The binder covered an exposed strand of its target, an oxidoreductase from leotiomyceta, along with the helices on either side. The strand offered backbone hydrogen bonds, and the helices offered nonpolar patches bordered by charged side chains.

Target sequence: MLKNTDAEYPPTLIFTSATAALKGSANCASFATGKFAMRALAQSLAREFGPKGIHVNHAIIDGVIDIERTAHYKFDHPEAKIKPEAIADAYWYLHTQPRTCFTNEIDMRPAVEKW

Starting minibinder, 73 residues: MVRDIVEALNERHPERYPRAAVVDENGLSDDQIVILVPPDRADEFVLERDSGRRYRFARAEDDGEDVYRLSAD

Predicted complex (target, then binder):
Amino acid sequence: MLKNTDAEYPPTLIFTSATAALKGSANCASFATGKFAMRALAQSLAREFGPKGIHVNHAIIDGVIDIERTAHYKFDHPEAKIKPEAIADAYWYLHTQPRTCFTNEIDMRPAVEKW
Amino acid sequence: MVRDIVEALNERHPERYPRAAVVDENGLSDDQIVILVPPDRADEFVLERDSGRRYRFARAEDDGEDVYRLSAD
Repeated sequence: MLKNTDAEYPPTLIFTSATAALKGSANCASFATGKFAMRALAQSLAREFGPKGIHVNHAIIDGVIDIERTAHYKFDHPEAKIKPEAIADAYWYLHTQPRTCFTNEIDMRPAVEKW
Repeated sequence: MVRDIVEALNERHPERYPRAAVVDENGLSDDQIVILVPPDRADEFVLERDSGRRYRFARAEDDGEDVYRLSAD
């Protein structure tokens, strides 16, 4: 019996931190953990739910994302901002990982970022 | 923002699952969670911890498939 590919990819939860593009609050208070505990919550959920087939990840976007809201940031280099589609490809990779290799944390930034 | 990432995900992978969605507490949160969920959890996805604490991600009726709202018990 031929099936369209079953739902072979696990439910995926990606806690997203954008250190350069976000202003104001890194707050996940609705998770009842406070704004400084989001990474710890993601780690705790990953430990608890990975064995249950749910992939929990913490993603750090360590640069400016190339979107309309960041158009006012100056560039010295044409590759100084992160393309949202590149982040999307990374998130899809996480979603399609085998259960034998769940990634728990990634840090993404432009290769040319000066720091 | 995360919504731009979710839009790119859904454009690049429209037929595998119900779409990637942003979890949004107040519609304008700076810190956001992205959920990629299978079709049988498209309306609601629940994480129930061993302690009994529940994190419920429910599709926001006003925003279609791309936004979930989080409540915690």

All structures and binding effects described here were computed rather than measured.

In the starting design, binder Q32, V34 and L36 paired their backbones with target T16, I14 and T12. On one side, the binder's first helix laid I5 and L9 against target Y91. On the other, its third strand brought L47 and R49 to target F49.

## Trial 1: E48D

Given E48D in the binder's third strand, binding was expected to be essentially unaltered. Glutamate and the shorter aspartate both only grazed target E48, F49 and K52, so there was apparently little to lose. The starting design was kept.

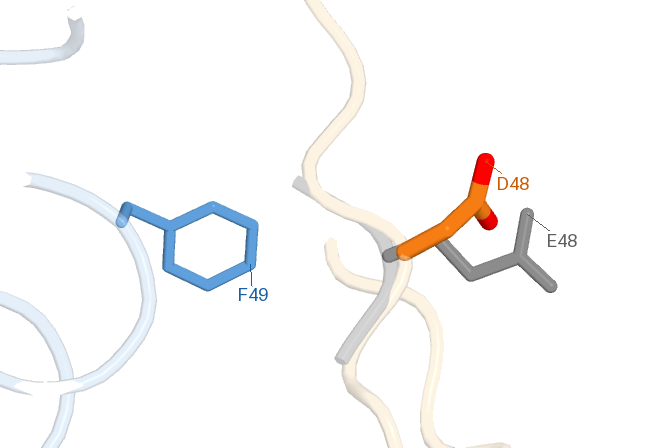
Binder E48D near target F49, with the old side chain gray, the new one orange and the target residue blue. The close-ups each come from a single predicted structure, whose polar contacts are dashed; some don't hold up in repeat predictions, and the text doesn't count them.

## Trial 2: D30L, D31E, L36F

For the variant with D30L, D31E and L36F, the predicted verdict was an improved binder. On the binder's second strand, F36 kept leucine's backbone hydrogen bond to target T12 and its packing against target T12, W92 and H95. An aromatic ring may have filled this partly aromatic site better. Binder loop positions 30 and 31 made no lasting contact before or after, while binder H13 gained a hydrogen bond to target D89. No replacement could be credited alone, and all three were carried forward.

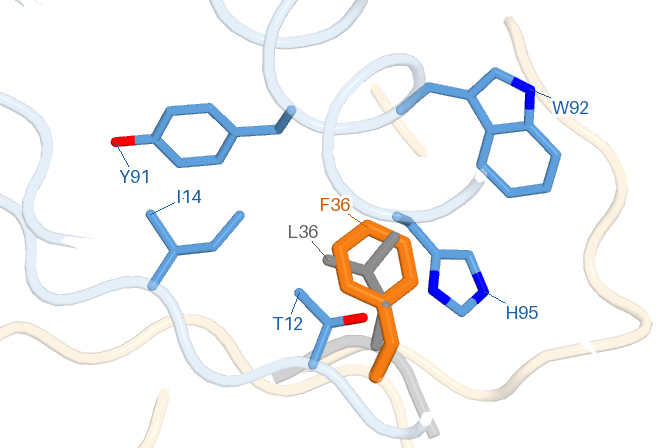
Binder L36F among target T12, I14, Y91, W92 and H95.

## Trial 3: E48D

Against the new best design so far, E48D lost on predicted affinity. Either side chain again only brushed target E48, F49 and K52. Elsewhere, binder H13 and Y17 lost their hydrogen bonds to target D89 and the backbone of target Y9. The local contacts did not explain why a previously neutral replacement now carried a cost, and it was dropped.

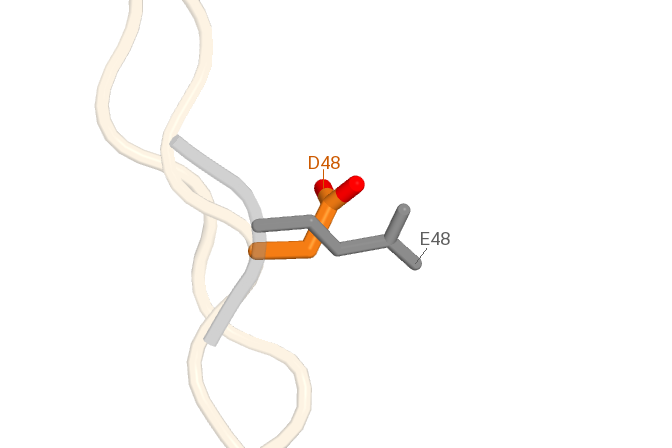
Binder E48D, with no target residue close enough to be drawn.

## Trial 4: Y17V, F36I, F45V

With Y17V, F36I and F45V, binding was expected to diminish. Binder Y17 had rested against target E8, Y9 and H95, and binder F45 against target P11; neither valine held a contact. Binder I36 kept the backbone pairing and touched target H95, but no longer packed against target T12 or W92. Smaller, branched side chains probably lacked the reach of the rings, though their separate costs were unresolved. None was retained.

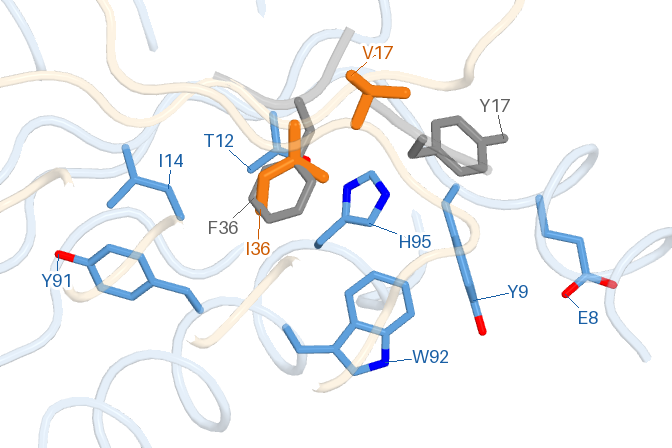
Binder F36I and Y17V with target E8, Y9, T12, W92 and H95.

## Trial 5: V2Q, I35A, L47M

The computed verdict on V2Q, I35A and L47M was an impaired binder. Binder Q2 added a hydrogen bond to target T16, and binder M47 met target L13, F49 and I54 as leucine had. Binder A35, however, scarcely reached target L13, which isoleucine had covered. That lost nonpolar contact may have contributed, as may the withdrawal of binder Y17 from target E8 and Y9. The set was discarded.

==

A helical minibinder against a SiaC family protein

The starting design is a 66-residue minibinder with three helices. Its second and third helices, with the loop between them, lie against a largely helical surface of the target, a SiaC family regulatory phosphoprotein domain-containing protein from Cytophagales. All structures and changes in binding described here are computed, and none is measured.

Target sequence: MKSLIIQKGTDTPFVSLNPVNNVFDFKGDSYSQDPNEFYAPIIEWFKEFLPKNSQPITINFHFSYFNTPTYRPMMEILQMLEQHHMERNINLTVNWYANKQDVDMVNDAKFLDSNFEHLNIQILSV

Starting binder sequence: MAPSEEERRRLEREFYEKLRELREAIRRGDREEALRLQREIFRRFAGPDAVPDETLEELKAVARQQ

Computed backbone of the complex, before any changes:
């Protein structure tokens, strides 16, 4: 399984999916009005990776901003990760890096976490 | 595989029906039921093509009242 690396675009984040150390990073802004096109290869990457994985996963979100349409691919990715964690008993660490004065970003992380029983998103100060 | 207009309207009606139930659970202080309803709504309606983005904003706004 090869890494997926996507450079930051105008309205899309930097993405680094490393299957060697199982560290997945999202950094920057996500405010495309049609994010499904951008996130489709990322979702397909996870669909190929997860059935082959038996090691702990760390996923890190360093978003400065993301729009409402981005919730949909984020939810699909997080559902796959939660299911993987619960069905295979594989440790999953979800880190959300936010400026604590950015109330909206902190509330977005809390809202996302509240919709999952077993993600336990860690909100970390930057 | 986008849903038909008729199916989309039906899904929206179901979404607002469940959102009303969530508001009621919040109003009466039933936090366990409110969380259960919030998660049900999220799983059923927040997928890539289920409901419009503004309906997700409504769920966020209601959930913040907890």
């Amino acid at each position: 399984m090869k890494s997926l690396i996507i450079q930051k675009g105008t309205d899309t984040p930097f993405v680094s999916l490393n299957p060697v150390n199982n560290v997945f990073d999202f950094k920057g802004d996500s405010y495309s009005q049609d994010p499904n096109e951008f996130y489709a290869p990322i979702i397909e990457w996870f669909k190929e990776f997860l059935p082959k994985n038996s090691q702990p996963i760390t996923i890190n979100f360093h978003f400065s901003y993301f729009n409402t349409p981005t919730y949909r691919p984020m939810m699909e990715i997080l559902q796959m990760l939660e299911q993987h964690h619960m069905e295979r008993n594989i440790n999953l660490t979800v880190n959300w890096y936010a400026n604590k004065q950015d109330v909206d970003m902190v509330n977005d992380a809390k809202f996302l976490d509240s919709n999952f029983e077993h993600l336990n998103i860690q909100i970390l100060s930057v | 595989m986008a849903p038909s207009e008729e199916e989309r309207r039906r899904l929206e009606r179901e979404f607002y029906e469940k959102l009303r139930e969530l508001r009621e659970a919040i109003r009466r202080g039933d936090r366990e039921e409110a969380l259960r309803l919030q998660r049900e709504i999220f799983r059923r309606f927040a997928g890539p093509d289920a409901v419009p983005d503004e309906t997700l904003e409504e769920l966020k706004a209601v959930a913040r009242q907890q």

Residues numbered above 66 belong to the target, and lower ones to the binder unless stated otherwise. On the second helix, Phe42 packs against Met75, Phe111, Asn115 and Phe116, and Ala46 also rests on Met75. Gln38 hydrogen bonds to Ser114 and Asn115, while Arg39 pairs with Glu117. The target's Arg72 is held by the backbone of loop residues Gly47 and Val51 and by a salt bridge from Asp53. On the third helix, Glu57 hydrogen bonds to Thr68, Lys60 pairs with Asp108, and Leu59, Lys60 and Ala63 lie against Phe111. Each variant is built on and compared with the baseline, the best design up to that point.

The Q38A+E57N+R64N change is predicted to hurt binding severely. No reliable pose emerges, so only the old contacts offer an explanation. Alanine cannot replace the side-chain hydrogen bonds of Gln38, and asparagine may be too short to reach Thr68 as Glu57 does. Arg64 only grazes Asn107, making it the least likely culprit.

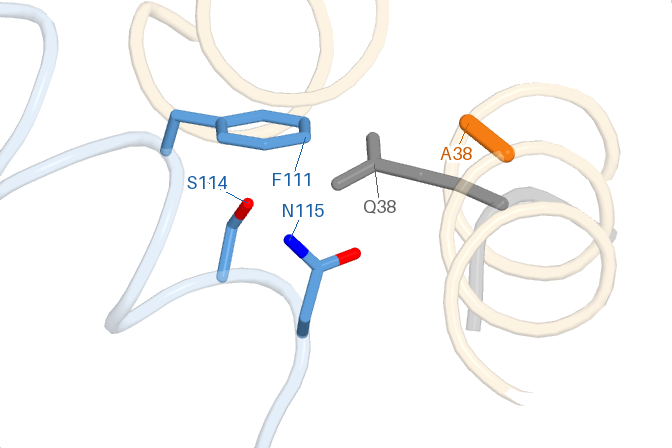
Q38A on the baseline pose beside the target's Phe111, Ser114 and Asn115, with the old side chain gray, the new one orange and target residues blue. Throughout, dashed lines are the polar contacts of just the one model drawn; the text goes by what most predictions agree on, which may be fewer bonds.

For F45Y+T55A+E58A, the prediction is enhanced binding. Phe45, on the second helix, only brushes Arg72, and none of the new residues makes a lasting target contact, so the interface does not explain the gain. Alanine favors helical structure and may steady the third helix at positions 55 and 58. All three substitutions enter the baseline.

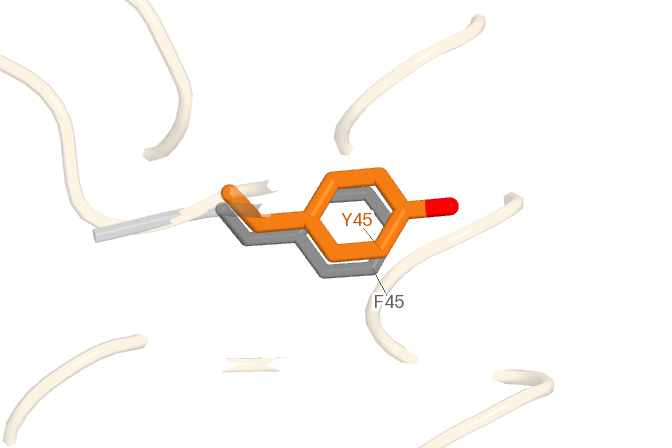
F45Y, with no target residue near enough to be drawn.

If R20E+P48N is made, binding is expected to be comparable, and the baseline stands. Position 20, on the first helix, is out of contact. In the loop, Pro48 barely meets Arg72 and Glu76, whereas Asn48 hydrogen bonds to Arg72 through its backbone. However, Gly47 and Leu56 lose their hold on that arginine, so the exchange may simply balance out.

---

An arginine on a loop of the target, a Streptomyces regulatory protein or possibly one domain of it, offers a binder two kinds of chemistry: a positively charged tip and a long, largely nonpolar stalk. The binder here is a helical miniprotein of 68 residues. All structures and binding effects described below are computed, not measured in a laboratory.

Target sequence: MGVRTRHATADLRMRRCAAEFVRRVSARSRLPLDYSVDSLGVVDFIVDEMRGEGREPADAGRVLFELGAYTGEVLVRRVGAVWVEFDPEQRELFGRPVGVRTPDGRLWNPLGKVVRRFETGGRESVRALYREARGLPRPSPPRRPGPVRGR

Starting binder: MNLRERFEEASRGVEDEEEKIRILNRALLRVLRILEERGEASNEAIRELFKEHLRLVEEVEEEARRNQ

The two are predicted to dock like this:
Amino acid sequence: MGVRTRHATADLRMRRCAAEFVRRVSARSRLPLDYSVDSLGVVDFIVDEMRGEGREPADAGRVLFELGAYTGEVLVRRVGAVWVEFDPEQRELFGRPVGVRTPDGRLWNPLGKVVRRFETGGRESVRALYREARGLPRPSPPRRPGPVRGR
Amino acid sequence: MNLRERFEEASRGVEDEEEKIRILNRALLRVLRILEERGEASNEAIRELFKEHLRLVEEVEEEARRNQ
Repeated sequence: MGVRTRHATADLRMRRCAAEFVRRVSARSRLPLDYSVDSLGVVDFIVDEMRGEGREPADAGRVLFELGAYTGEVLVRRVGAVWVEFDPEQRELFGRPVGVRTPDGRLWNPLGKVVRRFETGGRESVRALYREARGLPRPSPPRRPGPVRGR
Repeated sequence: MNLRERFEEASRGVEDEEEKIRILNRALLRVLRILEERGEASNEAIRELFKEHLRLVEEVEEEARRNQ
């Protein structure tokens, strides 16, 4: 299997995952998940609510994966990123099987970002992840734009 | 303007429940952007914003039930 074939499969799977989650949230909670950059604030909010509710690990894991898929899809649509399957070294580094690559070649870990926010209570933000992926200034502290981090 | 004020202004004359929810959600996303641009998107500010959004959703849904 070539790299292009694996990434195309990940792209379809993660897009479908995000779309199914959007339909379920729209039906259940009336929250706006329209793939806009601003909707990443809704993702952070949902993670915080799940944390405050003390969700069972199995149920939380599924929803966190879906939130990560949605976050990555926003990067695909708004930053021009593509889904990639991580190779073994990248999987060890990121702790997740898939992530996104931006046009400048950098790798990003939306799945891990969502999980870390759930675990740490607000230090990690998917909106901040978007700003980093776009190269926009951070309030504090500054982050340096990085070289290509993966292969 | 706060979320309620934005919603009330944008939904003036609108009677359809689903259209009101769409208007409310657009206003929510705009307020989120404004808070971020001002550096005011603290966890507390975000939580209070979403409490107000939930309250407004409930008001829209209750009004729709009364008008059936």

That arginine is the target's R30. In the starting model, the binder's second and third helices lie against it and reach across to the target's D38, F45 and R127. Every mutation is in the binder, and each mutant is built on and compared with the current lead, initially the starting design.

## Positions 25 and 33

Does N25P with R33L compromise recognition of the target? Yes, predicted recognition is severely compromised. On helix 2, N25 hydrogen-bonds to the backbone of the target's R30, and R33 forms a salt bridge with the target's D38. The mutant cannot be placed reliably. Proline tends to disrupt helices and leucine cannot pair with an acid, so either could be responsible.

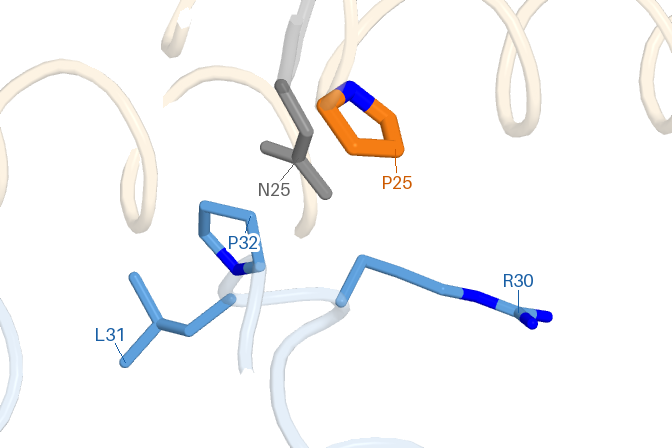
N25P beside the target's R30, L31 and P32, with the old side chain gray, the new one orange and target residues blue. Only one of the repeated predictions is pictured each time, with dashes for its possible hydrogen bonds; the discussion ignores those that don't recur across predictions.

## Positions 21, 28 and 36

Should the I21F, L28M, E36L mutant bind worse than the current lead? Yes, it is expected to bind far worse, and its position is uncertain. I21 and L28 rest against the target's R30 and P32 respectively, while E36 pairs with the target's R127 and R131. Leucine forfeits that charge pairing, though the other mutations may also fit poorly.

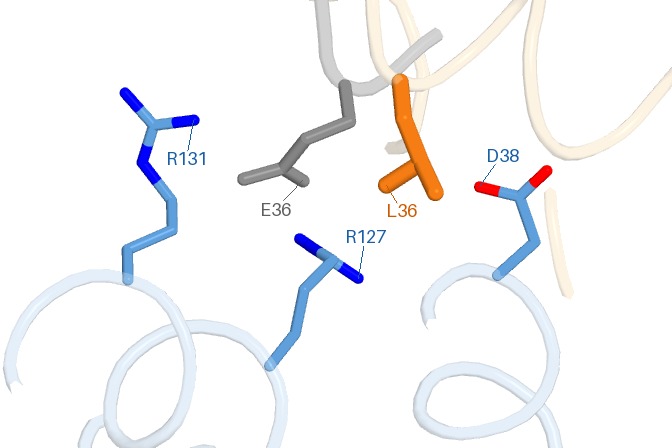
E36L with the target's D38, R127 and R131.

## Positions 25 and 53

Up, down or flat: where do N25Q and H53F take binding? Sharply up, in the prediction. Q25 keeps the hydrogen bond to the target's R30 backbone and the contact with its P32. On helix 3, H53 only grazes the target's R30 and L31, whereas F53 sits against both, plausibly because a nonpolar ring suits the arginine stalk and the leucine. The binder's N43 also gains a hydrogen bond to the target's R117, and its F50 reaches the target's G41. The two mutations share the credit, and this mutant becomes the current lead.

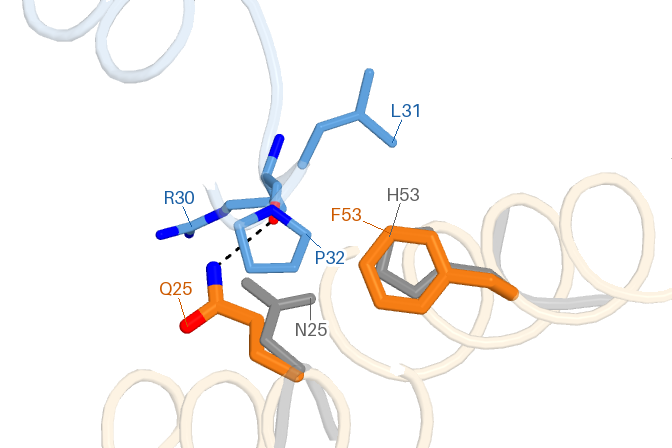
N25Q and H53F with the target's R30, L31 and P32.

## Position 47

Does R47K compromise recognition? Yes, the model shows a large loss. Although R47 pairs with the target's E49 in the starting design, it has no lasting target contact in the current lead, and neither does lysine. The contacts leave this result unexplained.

» **Task requirements**: All lines of the entries containing the string "MNLRERFEEASRGVEDEEEKIRILNRALLRVLRILEERGEASNEAIRELFKEHLRLVEEVEEEARRNQ" must be shown in full.

» **Output for this task**:
Starting binder: MNLRERFEEASRGVEDEEEKIRILNRALLRVLRILEERGEASNEAIRELFKEHLRLVEEVEEEARRNQ
Amino acid sequence: MNLRERFEEASRGVEDEEEKIRILNRALLRVLRILEERGEASNEAIRELFKEHLRLVEEVEEEARRNQ
Repeated sequence: MNLRERFEEASRGVEDEEEKIRILNRALLRVLRILEERGEASNEAIRELFKEHLRLVEEVEEEARRNQ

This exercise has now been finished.